Upon comparing the results of the previous MALDI study⁴ with the current findings of the ToF-SIMS and XPS study, we see substantial differences in lateral distribution as well as surface composition. ToF-SIMS shows no structures or condensed clusters of PVP or PS neither on the flat membrane’s nor on the hollow fiber’s surfaces. Both polymers are rather homogeneously distributed at each investigated surface at the scale of applied lateral resolution of ToF-SIMS, which is estimated to be in the range of 1–3 μm (Ref. ⁸) (depending on the used primary ion). The surface composition of the luminal and abluminal sides differs from those reported in the MALDI study. Whereas MALDI results suggest an enrichment of PVP on the luminal side compared to the abluminal one, quantitative XPS in contrast shows a nearly 1:1 ratio of PVP to PS on the luminal side and an enrichment of PVP on the abluminal side of the flat membrane. Also, for the hollow fiber, an enrichment of PVP in the luminal membrane surface was found by MALDI, which is not in agreement with the XPS results, which show a rather similar composition of PVP:PS of 3:1 at both sides.

The reason for the different findings of the MALDI and the ToF-SIMS/XPS studies of the polymeric membrane materials is believed to be a consequence of the different information depths of the used analysis techniques.

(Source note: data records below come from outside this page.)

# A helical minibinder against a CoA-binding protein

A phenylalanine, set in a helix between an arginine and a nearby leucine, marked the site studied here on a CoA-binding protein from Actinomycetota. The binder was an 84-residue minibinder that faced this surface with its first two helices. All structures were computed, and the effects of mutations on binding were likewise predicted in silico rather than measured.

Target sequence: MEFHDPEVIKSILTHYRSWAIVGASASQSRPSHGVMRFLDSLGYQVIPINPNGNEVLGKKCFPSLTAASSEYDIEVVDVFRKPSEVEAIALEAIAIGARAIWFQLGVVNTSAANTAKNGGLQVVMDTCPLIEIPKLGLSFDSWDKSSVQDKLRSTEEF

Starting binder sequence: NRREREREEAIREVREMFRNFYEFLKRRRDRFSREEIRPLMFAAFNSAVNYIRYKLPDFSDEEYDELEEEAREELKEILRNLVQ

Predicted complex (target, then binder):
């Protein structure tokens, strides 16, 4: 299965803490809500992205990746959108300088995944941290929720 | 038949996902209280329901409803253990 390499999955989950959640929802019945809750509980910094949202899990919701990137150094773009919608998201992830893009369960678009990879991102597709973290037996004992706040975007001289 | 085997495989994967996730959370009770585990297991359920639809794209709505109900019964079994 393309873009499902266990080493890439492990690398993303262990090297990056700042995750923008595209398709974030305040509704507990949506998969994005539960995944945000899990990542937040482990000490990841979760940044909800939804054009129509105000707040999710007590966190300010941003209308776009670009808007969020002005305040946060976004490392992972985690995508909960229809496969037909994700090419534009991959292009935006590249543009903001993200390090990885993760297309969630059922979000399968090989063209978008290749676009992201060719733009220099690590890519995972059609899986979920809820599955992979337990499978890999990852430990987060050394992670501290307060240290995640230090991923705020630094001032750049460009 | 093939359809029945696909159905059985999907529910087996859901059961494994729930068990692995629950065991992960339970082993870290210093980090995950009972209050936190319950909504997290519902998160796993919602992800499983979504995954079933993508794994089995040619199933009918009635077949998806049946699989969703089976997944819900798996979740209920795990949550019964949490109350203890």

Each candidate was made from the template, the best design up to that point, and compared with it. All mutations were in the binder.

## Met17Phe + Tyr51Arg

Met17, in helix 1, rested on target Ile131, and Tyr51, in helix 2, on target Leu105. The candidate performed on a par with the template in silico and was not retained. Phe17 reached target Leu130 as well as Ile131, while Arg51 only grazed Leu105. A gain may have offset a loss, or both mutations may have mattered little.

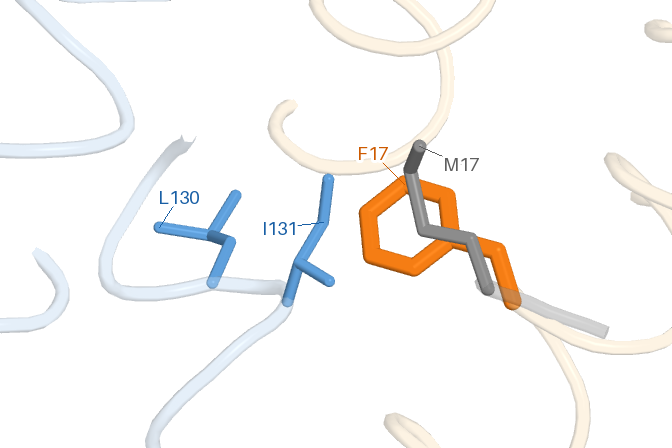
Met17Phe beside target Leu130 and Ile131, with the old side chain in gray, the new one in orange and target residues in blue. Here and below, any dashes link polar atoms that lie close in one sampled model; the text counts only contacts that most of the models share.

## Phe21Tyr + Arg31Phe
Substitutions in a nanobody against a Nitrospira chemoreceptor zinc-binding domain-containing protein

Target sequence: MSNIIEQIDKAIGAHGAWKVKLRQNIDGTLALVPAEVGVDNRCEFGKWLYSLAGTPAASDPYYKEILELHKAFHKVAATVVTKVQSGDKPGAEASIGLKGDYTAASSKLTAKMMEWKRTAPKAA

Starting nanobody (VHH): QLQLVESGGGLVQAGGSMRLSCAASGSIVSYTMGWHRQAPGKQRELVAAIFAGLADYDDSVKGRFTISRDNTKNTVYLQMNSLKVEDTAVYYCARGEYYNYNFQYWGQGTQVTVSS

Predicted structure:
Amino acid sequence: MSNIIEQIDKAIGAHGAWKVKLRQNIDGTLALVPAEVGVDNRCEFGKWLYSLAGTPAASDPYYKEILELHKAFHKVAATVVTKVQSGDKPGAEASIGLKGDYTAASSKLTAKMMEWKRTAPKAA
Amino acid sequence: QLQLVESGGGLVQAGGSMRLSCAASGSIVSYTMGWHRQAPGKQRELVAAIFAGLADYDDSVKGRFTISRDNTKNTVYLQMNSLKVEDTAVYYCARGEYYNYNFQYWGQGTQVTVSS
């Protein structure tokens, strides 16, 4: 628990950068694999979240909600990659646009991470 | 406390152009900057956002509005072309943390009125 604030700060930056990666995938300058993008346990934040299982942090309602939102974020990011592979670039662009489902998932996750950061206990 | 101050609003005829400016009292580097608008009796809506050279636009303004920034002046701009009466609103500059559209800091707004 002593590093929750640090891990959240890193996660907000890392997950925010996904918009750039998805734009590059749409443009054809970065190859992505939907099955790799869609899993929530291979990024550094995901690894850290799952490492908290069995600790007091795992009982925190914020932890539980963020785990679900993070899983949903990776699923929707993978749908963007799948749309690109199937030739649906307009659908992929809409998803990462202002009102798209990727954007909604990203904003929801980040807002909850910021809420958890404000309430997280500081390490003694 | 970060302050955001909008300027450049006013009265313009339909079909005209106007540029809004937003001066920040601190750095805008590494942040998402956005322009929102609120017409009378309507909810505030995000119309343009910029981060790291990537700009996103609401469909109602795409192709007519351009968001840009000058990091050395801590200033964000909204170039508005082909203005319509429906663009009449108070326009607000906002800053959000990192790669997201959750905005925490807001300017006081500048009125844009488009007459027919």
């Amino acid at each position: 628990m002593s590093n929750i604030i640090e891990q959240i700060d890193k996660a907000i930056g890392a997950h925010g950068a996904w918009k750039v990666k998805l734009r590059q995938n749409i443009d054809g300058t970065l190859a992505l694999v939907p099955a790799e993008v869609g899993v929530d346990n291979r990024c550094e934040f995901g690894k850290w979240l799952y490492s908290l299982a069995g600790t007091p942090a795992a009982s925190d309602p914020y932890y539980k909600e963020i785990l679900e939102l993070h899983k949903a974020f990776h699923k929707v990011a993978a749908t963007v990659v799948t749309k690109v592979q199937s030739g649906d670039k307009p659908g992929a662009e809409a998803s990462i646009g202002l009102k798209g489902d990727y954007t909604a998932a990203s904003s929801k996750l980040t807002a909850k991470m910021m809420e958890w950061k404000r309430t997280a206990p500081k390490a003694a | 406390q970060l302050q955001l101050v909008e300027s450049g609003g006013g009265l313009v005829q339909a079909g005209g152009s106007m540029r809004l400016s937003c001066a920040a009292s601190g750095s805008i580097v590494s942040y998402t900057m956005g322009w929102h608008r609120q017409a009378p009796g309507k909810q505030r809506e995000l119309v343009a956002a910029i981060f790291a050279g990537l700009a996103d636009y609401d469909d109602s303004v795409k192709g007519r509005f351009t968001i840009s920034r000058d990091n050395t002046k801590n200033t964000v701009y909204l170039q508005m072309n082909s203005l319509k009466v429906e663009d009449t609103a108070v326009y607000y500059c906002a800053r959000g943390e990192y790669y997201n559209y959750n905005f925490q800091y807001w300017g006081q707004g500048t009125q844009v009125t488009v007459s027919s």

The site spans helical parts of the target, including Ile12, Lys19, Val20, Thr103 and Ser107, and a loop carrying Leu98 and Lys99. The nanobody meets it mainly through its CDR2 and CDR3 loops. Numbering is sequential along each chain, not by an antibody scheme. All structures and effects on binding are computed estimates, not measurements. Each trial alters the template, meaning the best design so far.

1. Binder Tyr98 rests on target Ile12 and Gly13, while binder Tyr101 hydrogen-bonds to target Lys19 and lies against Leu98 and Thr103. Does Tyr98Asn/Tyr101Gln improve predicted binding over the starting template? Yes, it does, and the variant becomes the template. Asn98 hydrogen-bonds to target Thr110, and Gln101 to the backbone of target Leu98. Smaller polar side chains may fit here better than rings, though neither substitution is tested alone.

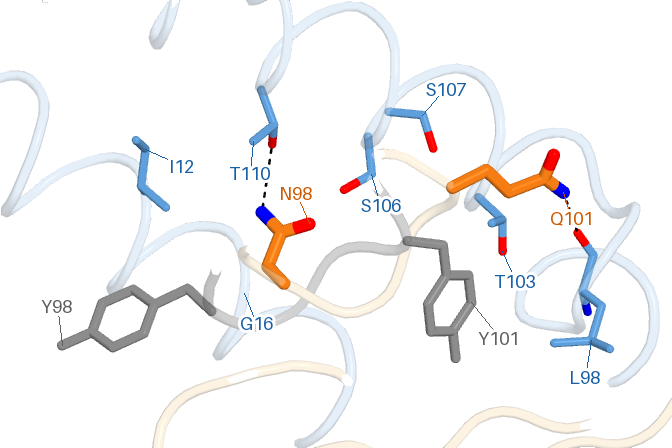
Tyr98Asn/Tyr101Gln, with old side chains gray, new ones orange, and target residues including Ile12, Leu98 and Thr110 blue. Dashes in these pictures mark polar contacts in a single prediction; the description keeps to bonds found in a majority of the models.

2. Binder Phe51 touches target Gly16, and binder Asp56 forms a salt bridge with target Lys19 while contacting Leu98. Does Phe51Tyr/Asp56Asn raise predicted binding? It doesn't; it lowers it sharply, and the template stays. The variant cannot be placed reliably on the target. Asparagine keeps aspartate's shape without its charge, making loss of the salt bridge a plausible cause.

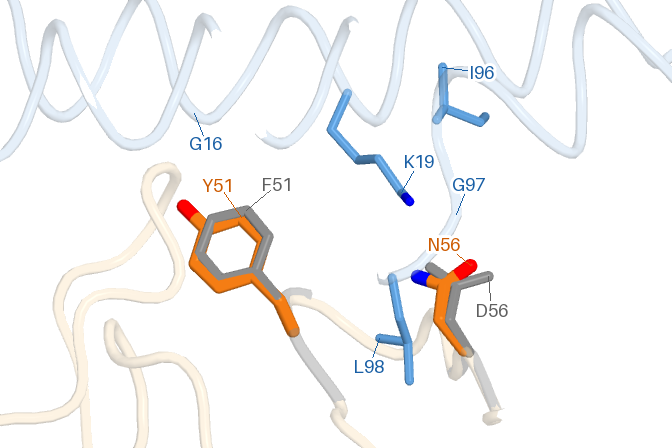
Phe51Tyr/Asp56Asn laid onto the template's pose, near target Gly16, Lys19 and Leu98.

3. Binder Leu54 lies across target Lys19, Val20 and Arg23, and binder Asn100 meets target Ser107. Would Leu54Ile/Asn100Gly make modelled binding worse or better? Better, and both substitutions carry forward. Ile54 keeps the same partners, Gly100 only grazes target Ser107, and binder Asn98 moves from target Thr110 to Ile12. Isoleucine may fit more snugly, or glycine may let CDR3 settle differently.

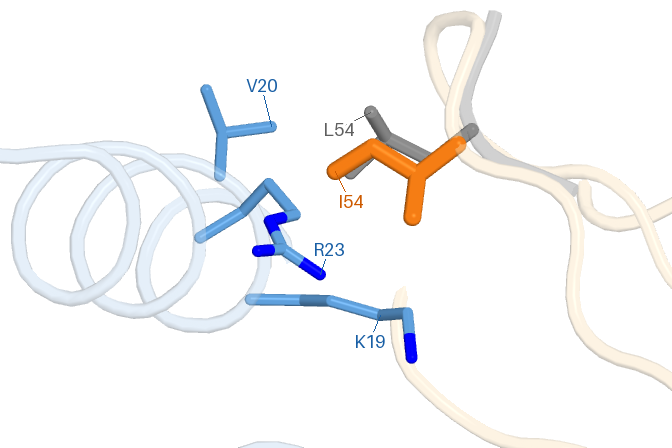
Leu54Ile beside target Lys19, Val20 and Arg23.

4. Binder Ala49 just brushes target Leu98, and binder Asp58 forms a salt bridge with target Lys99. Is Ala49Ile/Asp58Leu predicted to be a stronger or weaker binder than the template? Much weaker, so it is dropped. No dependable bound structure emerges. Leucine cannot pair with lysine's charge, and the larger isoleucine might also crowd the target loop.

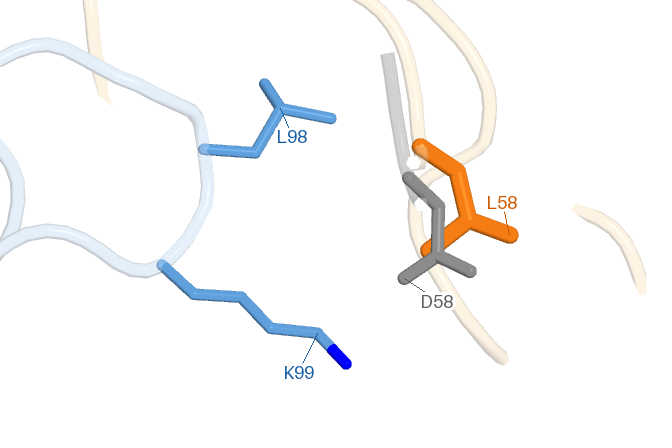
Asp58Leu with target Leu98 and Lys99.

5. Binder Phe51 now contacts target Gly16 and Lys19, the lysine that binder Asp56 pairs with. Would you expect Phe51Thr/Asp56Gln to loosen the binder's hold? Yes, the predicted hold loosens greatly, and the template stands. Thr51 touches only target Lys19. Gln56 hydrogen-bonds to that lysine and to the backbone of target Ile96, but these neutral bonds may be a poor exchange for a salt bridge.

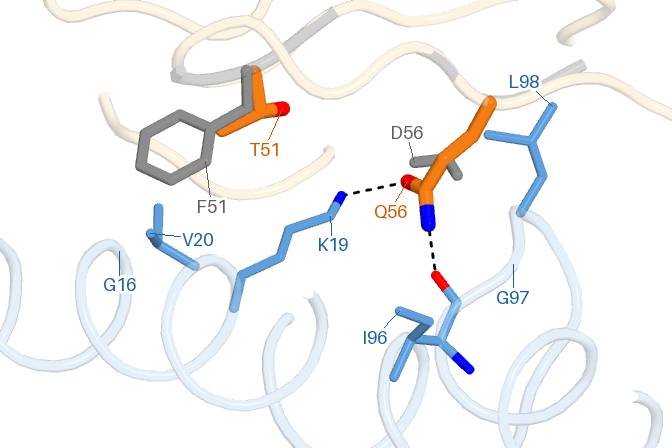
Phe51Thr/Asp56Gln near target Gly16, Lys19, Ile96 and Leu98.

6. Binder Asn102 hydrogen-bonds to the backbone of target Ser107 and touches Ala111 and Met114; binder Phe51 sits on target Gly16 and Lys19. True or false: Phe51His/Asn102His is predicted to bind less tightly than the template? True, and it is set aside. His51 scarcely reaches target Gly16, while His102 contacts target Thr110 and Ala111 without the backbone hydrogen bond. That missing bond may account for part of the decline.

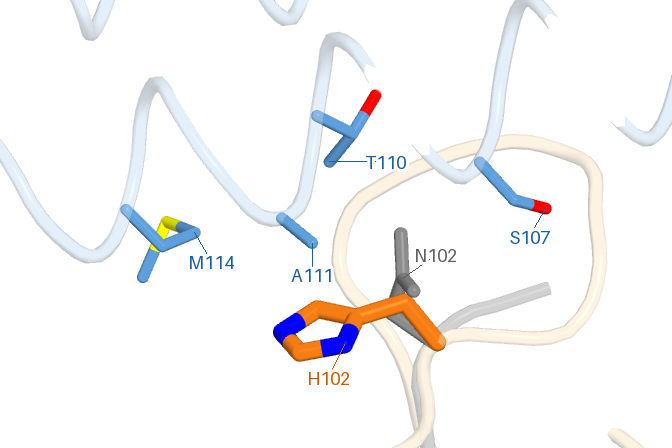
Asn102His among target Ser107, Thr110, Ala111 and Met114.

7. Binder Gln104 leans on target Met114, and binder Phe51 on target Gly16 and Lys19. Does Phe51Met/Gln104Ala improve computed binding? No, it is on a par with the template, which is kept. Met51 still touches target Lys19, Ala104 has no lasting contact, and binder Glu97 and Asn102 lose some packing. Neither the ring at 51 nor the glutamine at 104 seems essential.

MALDI analysis samples a volume extending roughly 1 μm deep for each laser pulse. For the surface analytical methods ToF-SIMS and XPS the information depth is only a few nanometers (ToF-SIMS: ~3 nm, XPS: ~9 nm) for polymers. Also, the image resolution in ToF-SIMS, estimated to be in the order of 1–3 μm is rather different from the MALDI experiments where a laser spot with a diameter of ~100 μm is rastered with grid distances of 100 or 50 μm (with overlapping adjacent sample positions in the latter case) across the sample’s surface.

V. CONCLUSION

Previous analysis of bicomponent dialyzer membranes using MALDI-MS imaging has shown differences in polymer distribution and composition at the abluminal and luminal membrane surfaces. In contrast, analysis of similar samples using ToF-SIMS imaging has shown a homogeneous polymer distribution for all investigated surfaces except the abluminal side of the hollow fiber. Further quantification by XPS revealed a different polymeric composition as determined previously by MALDI-MS. We conclude that MALDI and XPS/ToF-SIMS are complementary methods in terms of information depth. MALDI samples the surface and extended subsurface regions up to several micrometers indepth whereas XPS/ToF-SIMS is addressing the very surface, which is most important for biocompatibility. So, the inhomogeneities reported in the MALDI study might be related to subsurface phenomena in the PVP modified PS material. This assumption could be tested with imaging analysis techniques with an information depth in-between ToF-SIMS/XPS and MALDI-MS like Raman microprobe and attenuated total reflection infrared spectroscopy with an information depth up to 2 μm for both techniques. ToF-SIMS molecular depth profiling using argon gas cluster ion beams and a subsequent 3D reconstruction could give further insights to the subsurface composition as well as SEM/TEM with staining to show possible interior phase segregation.